- Born: October 21, 1944 (age 81)
- Occupation: Politician

= Sacca Lafia =

Beninese politician

Sacca Lafia (born October 21, 1944) is a Beninese politician who has served in the government of Benin as Minister of the Interior since 2016. Previously he was Minister of Mines, Energy, and Water under President Yayi Boni, beginning in 2007. He is president of the Union for Democracy and National Solidarity (UDS), a political party.

==Life and career==
A veterinarian by training, Lafia was first elected to the National Assembly of Benin in the March 1999 parliamentary election, on which occasion he was one of four Star Alliance (Alliance Etoile) candidates to be elected. He was the UDS candidate in the March 2001 presidential election, receiving 1.20% of the vote and fifth place, and in the March 2003 parliamentary election he was one of three Star Alliance candidates elected to the National Assembly. In the March 2007 parliamentary election, Lafia was re-elected to the National Assembly as a candidate of the Cauris Forces for an Emerging Benin. He also served as first vice-president of the National Assembly.

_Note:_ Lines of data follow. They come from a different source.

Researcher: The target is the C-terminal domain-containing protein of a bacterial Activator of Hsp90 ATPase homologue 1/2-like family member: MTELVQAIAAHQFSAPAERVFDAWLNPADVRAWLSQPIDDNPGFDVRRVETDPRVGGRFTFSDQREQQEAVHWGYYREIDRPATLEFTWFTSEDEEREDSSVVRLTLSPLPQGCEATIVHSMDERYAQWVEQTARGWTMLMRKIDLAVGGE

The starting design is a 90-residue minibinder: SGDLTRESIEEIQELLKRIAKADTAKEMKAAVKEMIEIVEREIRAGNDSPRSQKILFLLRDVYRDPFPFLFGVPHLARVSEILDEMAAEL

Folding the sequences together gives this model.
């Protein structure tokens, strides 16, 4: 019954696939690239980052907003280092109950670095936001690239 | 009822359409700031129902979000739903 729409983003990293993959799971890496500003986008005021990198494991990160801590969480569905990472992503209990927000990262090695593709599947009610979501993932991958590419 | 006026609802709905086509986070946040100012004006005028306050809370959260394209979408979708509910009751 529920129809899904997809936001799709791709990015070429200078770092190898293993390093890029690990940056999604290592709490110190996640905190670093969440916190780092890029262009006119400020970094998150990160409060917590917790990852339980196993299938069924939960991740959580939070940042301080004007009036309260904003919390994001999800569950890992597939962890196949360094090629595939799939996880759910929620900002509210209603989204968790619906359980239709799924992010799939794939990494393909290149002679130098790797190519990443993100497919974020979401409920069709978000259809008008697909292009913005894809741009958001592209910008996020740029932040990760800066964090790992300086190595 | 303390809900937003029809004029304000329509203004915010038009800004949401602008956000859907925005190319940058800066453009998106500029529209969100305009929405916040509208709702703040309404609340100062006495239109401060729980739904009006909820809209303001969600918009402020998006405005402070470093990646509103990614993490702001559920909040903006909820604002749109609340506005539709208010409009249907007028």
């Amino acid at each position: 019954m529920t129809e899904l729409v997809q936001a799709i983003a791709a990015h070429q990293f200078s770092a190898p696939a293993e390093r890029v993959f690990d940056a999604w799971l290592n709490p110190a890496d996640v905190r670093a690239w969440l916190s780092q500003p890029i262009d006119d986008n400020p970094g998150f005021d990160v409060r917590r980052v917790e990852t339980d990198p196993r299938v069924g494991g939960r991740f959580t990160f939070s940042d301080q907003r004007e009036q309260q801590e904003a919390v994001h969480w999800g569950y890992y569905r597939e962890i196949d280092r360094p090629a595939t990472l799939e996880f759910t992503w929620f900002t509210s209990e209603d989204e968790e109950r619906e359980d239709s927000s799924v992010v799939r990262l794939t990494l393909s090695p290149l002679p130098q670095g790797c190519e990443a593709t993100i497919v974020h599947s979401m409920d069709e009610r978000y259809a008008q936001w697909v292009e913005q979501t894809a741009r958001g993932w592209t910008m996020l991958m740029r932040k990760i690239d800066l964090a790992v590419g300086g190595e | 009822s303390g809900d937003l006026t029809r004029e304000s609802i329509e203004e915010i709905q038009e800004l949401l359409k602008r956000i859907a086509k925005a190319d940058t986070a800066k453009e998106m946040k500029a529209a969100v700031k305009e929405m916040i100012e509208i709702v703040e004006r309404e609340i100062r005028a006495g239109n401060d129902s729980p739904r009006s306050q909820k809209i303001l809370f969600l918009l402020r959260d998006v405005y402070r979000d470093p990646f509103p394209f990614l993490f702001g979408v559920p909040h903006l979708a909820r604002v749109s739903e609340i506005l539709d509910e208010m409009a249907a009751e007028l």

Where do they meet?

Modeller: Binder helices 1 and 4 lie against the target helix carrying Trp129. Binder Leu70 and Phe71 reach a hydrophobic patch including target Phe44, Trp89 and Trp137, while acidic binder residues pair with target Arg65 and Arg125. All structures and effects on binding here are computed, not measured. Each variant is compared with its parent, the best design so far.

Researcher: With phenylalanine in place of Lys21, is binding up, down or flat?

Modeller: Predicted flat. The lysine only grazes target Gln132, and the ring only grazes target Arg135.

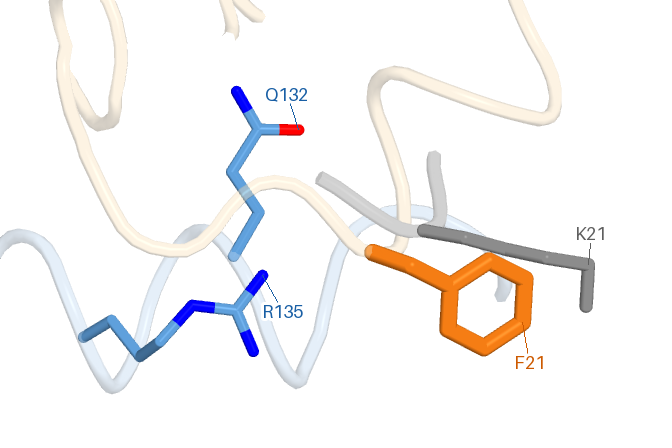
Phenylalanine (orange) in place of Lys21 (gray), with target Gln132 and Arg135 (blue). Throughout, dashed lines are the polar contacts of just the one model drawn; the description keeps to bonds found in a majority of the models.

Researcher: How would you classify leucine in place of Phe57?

In the government of President Yayi Boni named on June 17, 2007, Lafia was appointed as Minister of Mines, Energy, and Water.

In the April 2015 parliamentary election, he was re-elected to the National Assembly as a Sun Alliance candidate in the 8th constituency.

When Patrice Talon took office as President of Benin on 6 April 2016, he appointed Lafia as Minister of the Interior and Public Security.